The cursor approach executes one statement per database sequentially. On an instance with a very large number of databases (hundreds or more), consider whether a scheduled Agent job or off-peak execution is appropriate, though the total runtime is still typically measured in seconds.

This script does not replace running DBCC CHECKDB itself. It only reads the stored date of the last successful run. If CHECKDB has never been run, or if it was last run before the current database was restored from a backup, the date may not reflect the actual integrity state of the data files as they exist now.

Note that DBCC DBINFO is an undocumented command. Microsoft does not guarantee its output format will remain the same across SQL Server versions. The dbi_dbccLastKnownGood field has been stable across SQL Server 2005 through SQL Server 2022, but always test on a new version before relying on it in production tooling.

Practical Tips

Schedule it as an Agent job. Set up a SQL Server Agent job that runs this script weekly and inserts the results into a permanent audit table. Over time you build a history of CHECKDB compliance across all databases.

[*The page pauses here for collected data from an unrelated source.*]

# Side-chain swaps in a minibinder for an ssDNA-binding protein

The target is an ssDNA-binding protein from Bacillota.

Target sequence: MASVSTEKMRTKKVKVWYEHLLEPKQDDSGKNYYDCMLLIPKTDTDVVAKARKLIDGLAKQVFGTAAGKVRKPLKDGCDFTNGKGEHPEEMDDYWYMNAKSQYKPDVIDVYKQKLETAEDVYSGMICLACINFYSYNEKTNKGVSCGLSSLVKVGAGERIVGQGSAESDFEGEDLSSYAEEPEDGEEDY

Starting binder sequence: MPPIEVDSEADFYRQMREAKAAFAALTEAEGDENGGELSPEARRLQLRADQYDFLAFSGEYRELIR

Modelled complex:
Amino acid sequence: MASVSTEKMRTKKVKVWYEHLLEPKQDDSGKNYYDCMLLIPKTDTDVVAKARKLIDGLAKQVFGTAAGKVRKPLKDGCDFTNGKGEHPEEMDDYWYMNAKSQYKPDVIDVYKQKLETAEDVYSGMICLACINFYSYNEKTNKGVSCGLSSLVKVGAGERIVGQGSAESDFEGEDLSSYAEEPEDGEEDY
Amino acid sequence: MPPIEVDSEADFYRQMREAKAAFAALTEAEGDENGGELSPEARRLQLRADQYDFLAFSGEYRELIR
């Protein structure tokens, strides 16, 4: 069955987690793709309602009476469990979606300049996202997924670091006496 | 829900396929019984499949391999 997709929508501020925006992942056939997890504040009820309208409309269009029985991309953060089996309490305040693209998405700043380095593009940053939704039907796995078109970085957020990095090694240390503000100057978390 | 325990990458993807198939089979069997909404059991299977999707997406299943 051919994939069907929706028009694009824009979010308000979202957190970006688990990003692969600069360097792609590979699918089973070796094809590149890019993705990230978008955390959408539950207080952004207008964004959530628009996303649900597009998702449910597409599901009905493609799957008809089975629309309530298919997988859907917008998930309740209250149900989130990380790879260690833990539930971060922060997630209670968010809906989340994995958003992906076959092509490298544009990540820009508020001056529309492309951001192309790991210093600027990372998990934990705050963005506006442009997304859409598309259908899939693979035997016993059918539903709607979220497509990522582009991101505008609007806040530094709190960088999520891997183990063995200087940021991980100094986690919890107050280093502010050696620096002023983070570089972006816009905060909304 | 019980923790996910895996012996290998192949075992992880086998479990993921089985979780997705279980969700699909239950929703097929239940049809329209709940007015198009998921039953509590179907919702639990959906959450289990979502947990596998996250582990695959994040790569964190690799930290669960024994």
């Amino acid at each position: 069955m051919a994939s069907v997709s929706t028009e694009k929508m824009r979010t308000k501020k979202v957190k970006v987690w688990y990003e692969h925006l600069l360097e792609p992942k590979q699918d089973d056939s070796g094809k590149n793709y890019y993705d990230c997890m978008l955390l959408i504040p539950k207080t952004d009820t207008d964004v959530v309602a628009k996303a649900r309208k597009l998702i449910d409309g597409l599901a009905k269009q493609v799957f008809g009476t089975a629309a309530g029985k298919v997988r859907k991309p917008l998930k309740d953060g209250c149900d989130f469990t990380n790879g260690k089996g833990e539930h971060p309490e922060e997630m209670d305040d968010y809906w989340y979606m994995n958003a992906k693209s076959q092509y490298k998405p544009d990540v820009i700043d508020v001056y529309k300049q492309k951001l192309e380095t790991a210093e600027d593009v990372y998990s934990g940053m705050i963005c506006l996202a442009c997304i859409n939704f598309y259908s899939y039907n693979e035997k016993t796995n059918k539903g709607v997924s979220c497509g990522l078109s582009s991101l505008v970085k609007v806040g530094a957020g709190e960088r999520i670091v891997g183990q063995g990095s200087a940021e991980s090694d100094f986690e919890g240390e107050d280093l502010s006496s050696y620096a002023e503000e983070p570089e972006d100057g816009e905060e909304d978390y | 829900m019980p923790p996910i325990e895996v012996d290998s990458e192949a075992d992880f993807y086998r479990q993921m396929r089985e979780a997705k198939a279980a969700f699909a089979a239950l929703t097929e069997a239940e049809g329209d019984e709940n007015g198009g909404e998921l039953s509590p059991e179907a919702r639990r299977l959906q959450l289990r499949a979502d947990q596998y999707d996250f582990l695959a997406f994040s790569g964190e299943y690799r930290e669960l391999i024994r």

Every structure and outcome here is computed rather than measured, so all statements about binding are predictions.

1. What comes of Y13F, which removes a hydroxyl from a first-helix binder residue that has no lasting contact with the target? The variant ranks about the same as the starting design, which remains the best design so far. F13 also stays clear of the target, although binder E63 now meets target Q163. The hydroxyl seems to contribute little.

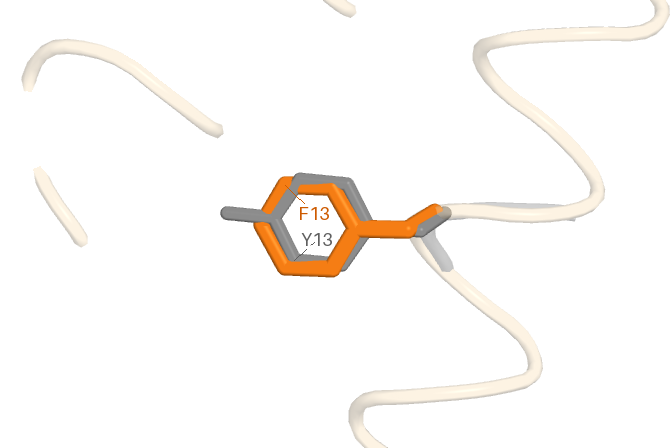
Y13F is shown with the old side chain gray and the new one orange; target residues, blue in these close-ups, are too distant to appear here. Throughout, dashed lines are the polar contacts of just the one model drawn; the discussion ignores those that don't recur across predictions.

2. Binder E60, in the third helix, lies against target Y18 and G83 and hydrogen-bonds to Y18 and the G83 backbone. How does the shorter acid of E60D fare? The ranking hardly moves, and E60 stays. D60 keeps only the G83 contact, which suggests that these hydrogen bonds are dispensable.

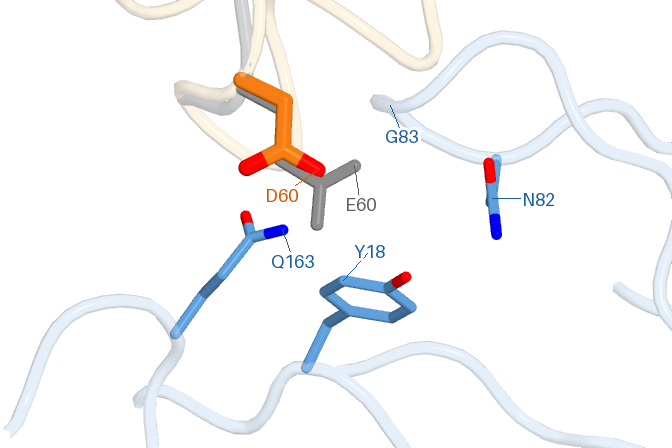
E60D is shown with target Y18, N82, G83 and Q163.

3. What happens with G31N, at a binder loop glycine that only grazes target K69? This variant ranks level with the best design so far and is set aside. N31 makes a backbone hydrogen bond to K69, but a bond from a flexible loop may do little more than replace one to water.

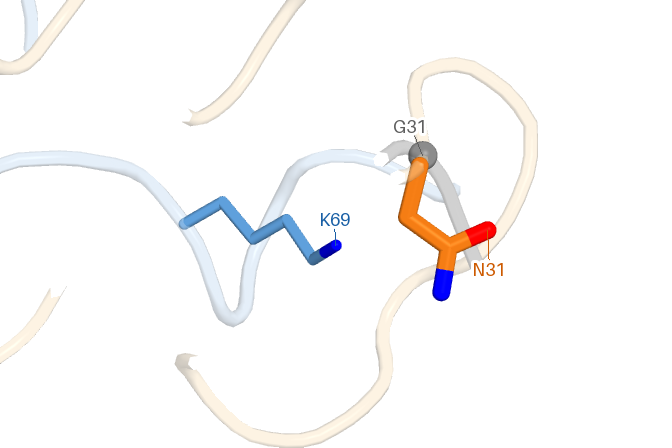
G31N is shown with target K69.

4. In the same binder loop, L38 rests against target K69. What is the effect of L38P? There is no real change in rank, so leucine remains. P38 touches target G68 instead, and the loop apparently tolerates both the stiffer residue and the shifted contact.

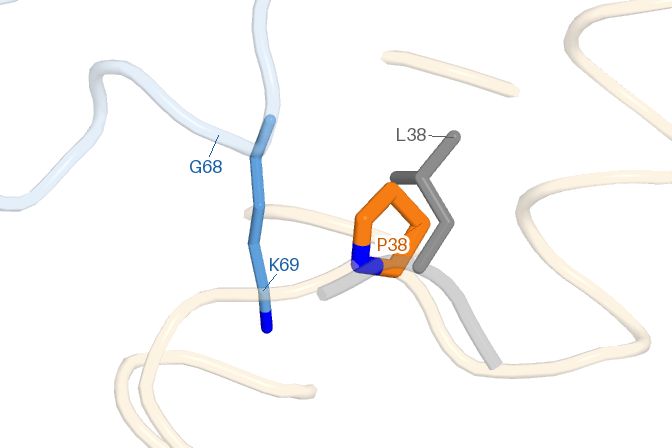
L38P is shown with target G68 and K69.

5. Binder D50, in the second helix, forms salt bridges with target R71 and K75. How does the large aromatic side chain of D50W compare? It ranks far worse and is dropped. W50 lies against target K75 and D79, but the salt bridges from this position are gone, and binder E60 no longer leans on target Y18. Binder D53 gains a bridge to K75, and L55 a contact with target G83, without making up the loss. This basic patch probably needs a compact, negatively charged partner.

Add an alert threshold. Extend the final SELECT with a WHERE DaysSinceLastCheck > 7 filter (or whatever your SLA requires) to return only the databases that are overdue. This makes the output immediately actionable.

Combine with backup history. Pair this report with the backup history script to get a complete picture of database health: when was the last backup, and when was the last integrity check.

Use with Ola Hallengren's solution. If you are already using Ola Hallengren's DatabaseIntegrityCheck job, this script is a useful way to verify that every database is included and running on schedule.

Check after a restore. When you restore a database from backup onto a new server, the dbi_dbccLastKnownGood value carries over from the source. Running DBCC CHECKDB on the restored database resets this value on the destination, confirming the restored copy is clean.

Conclusion

Knowing when DBCC CHECKDB last ran on every database is a basic part of SQL Server database administration. This script provides a fast, low-impact way to audit the entire instance in one pass. Run it regularly to make sure no database falls through the gaps, and combine it with a solid maintenance schedule to keep your data integrity checks on track.